• [Data records]:
--- --- ---

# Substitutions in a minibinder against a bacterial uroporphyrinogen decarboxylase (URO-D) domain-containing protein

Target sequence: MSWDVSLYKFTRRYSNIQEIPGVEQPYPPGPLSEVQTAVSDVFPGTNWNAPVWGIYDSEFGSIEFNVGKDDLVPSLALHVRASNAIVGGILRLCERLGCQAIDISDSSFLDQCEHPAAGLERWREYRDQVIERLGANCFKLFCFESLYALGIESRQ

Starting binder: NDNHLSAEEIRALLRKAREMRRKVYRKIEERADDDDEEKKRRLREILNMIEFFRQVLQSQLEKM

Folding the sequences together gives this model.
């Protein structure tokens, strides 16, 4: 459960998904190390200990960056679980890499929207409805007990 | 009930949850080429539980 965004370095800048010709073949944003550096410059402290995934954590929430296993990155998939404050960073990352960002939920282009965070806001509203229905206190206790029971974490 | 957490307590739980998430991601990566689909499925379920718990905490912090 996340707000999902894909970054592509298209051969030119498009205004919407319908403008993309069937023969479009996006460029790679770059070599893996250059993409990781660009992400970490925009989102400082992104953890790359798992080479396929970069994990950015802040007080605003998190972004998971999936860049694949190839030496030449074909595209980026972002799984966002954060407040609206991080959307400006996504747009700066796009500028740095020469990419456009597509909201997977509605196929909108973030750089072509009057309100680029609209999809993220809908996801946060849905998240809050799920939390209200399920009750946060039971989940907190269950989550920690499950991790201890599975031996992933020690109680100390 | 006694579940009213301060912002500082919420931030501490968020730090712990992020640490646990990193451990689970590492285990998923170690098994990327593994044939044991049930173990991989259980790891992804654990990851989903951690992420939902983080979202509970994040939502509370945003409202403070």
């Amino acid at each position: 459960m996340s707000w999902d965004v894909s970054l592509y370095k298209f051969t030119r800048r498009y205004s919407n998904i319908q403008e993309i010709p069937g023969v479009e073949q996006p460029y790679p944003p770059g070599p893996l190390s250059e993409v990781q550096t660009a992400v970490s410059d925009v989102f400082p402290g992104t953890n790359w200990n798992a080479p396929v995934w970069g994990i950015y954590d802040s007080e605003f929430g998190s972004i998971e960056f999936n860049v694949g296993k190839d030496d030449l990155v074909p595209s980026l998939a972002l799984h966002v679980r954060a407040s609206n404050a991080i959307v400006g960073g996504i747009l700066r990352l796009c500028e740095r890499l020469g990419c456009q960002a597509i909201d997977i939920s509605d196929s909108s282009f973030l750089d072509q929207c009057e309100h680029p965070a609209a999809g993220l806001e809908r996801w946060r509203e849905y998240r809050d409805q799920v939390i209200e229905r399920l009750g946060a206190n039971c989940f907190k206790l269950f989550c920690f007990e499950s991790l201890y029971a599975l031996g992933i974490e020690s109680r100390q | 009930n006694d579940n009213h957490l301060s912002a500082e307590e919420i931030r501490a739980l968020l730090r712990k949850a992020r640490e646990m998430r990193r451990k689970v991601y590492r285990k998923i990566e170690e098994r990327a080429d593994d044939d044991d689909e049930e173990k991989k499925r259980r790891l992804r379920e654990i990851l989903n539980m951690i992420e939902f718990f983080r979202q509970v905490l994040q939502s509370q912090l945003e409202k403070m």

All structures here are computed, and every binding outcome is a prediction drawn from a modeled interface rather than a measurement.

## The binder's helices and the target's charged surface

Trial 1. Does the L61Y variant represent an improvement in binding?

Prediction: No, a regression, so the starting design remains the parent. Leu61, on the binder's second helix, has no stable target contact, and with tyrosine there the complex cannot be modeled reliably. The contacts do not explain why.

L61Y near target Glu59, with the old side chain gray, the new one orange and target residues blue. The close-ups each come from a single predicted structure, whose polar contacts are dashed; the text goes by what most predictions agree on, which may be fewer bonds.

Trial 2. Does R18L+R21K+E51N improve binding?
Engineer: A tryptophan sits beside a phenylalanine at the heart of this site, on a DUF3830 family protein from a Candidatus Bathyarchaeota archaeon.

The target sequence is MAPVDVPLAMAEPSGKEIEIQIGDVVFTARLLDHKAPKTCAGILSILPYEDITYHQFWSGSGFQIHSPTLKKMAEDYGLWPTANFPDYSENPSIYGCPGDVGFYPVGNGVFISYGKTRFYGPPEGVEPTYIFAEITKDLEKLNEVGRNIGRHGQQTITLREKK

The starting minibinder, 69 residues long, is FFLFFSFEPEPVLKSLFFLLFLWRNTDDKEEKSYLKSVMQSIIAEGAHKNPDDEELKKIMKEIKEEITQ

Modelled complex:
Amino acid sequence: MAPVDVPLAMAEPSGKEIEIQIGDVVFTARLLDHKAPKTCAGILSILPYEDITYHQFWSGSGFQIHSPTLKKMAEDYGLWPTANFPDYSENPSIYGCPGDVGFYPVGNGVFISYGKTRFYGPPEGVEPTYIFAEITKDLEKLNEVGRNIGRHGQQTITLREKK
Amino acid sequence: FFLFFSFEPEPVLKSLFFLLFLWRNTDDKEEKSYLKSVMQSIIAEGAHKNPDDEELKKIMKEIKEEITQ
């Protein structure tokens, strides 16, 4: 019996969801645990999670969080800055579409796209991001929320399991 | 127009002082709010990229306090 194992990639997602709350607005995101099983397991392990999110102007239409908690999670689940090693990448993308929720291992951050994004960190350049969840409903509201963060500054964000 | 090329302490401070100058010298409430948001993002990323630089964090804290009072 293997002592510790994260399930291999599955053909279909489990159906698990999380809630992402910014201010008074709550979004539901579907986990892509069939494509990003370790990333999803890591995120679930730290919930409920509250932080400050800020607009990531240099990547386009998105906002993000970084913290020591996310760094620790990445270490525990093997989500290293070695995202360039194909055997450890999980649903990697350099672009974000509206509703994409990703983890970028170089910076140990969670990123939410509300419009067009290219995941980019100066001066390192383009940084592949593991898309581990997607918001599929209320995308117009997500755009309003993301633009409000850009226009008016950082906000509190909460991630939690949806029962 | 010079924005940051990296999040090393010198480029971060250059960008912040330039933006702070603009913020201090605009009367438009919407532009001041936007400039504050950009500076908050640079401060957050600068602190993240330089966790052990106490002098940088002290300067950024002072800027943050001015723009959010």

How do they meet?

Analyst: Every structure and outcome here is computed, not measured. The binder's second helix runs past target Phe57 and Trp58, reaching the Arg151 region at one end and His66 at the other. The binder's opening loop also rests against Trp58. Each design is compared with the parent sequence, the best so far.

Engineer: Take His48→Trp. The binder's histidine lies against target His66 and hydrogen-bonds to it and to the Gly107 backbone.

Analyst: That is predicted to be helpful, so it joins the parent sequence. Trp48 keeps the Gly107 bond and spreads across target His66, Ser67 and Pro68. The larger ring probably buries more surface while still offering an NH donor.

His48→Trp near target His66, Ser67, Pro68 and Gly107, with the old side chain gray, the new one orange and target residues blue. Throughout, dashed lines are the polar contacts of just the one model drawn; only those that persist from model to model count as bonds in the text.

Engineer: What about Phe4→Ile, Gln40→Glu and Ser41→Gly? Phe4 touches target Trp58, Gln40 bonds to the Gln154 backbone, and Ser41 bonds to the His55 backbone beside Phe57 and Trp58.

--- --- ---

• [Problem description]: A full, exact copy of the entries is required. Return it.

• [Final answer]:
# Substitutions in a minibinder against a bacterial uroporphyrinogen decarboxylase (URO-D) domain-containing protein

Target sequence: MSWDVSLYKFTRRYSNIQEIPGVEQPYPPGPLSEVQTAVSDVFPGTNWNAPVWGIYDSEFGSIEFNVGKDDLVPSLALHVRASNAIVGGILRLCERLGCQAIDISDSSFLDQCEHPAAGLERWREYRDQVIERLGANCFKLFCFESLYALGIESRQ

Starting binder: NDNHLSAEEIRALLRKAREMRRKVYRKIEERADDDDEEKKRRLREILNMIEFFRQVLQSQLEKM

Folding the sequences together gives this model.
């Protein structure tokens, strides 16, 4: 459960998904190390200990960056679980890499929207409805007990 | 009930949850080429539980 965004370095800048010709073949944003550096410059402290995934954590929430296993990155998939404050960073990352960002939920282009965070806001509203229905206190206790029971974490 | 957490307590739980998430991601990566689909499925379920718990905490912090 996340707000999902894909970054592509298209051969030119498009205004919407319908403008993309069937023969479009996006460029790679770059070599893996250059993409990781660009992400970490925009989102400082992104953890790359798992080479396929970069994990950015802040007080605003998190972004998971999936860049694949190839030496030449074909595209980026972002799984966002954060407040609206991080959307400006996504747009700066796009500028740095020469990419456009597509909201997977509605196929909108973030750089072509009057309100680029609209999809993220809908996801946060849905998240809050799920939390209200399920009750946060039971989940907190269950989550920690499950991790201890599975031996992933020690109680100390 | 006694579940009213301060912002500082919420931030501490968020730090712990992020640490646990990193451990689970590492285990998923170690098994990327593994044939044991049930173990991989259980790891992804654990990851989903951690992420939902983080979202509970994040939502509370945003409202403070």
């Amino acid at each position: 459960m996340s707000w999902d965004v894909s970054l592509y370095k298209f051969t030119r800048r498009y205004s919407n998904i319908q403008e993309i010709p069937g023969v479009e073949q996006p460029y790679p944003p770059g070599p893996l190390s250059e993409v990781q550096t660009a992400v970490s410059d925009v989102f400082p402290g992104t953890n790359w200990n798992a080479p396929v995934w970069g994990i950015y954590d802040s007080e605003f929430g998190s972004i998971e960056f999936n860049v694949g296993k190839d030496d030449l990155v074909p595209s980026l998939a972002l799984h966002v679980r954060a407040s609206n404050a991080i959307v400006g960073g996504i747009l700066r990352l796009c500028e740095r890499l020469g990419c456009q960002a597509i909201d997977i939920s509605d196929s909108s282009f973030l750089d072509q929207c009057e309100h680029p965070a609209a999809g993220l806001e809908r996801w946060r509203e849905y998240r809050d409805q799920v939390i209200e229905r399920l009750g946060a206190n039971c989940f907190k206790l269950f989550c920690f007990e499950s991790l201890y029971a599975l031996g992933i974490e020690s109680r100390q | 009930n006694d579940n009213h957490l301060s912002a500082e307590e919420i931030r501490a739980l968020l730090r712990k949850a992020r640490e646990m998430r990193r451990k689970v991601y590492r285990k998923i990566e170690e098994r990327a080429d593994d044939d044991d689909e049930e173990k991989k499925r259980r790891l992804r379920e654990i990851l989903n539980m951690i992420e939902f718990f983080r979202q509970v905490l994040q939502s509370q912090l945003e409202k403070m």

All structures here are computed, and every binding outcome is a prediction drawn from a modeled interface rather than a measurement.

## The binder's helices and the target's charged surface

Trial 1. Does the L61Y variant represent an improvement in binding?

Prediction: No, a regression, so the starting design remains the parent. Leu61, on the binder's second helix, has no stable target contact, and with tyrosine there the complex cannot be modeled reliably. The contacts do not explain why.

L61Y near target Glu59, with the old side chain gray, the new one orange and target residues blue. The close-ups each come from a single predicted structure, whose polar contacts are dashed; the text goes by what most predictions agree on, which may be fewer bonds.

Trial 2. Does R18L+R21K+E51N improve binding?
Engineer: A tryptophan sits beside a phenylalanine at the heart of this site, on a DUF3830 family protein from a Candidatus Bathyarchaeota archaeon.

The target sequence is MAPVDVPLAMAEPSGKEIEIQIGDVVFTARLLDHKAPKTCAGILSILPYEDITYHQFWSGSGFQIHSPTLKKMAEDYGLWPTANFPDYSENPSIYGCPGDVGFYPVGNGVFISYGKTRFYGPPEGVEPTYIFAEITKDLEKLNEVGRNIGRHGQQTITLREKK

The starting minibinder, 69 residues long, is FFLFFSFEPEPVLKSLFFLLFLWRNTDDKEEKSYLKSVMQSIIAEGAHKNPDDEELKKIMKEIKEEITQ

Modelled complex:
Amino acid sequence: MAPVDVPLAMAEPSGKEIEIQIGDVVFTARLLDHKAPKTCAGILSILPYEDITYHQFWSGSGFQIHSPTLKKMAEDYGLWPTANFPDYSENPSIYGCPGDVGFYPVGNGVFISYGKTRFYGPPEGVEPTYIFAEITKDLEKLNEVGRNIGRHGQQTITLREKK
Amino acid sequence: FFLFFSFEPEPVLKSLFFLLFLWRNTDDKEEKSYLKSVMQSIIAEGAHKNPDDEELKKIMKEIKEEITQ
């Protein structure tokens, strides 16, 4: 019996969801645990999670969080800055579409796209991001929320399991 | 127009002082709010990229306090 194992990639997602709350607005995101099983397991392990999110102007239409908690999670689940090693990448993308929720291992951050994004960190350049969840409903509201963060500054964000 | 090329302490401070100058010298409430948001993002990323630089964090804290009072 293997002592510790994260399930291999599955053909279909489990159906698990999380809630992402910014201010008074709550979004539901579907986990892509069939494509990003370790990333999803890591995120679930730290919930409920509250932080400050800020607009990531240099990547386009998105906002993000970084913290020591996310760094620790990445270490525990093997989500290293070695995202360039194909055997450890999980649903990697350099672009974000509206509703994409990703983890970028170089910076140990969670990123939410509300419009067009290219995941980019100066001066390192383009940084592949593991898309581990997607918001599929209320995308117009997500755009309003993301633009409000850009226009008016950082906000509190909460991630939690949806029962 | 010079924005940051990296999040090393010198480029971060250059960008912040330039933006702070603009913020201090605009009367438009919407532009001041936007400039504050950009500076908050640079401060957050600068602190993240330089966790052990106490002098940088002290300067950024002072800027943050001015723009959010």

How do they meet?

Analyst: Every structure and outcome here is computed, not measured. The binder's second helix runs past target Phe57 and Trp58, reaching the Arg151 region at one end and His66 at the other. The binder's opening loop also rests against Trp58. Each design is compared with the parent sequence, the best so far.

Engineer: Take His48→Trp. The binder's histidine lies against target His66 and hydrogen-bonds to it and to the Gly107 backbone.

Analyst: That is predicted to be helpful, so it joins the parent sequence. Trp48 keeps the Gly107 bond and spreads across target His66, Ser67 and Pro68. The larger ring probably buries more surface while still offering an NH donor.

His48→Trp near target His66, Ser67, Pro68 and Gly107, with the old side chain gray, the new one orange and target residues blue. Throughout, dashed lines are the polar contacts of just the one model drawn; only those that persist from model to model count as bonds in the text.

Engineer: What about Phe4→Ile, Gln40→Glu and Ser41→Gly? Phe4 touches target Trp58, Gln40 bonds to the Gln154 backbone, and Ser41 bonds to the His55 backbone beside Phe57 and Trp58.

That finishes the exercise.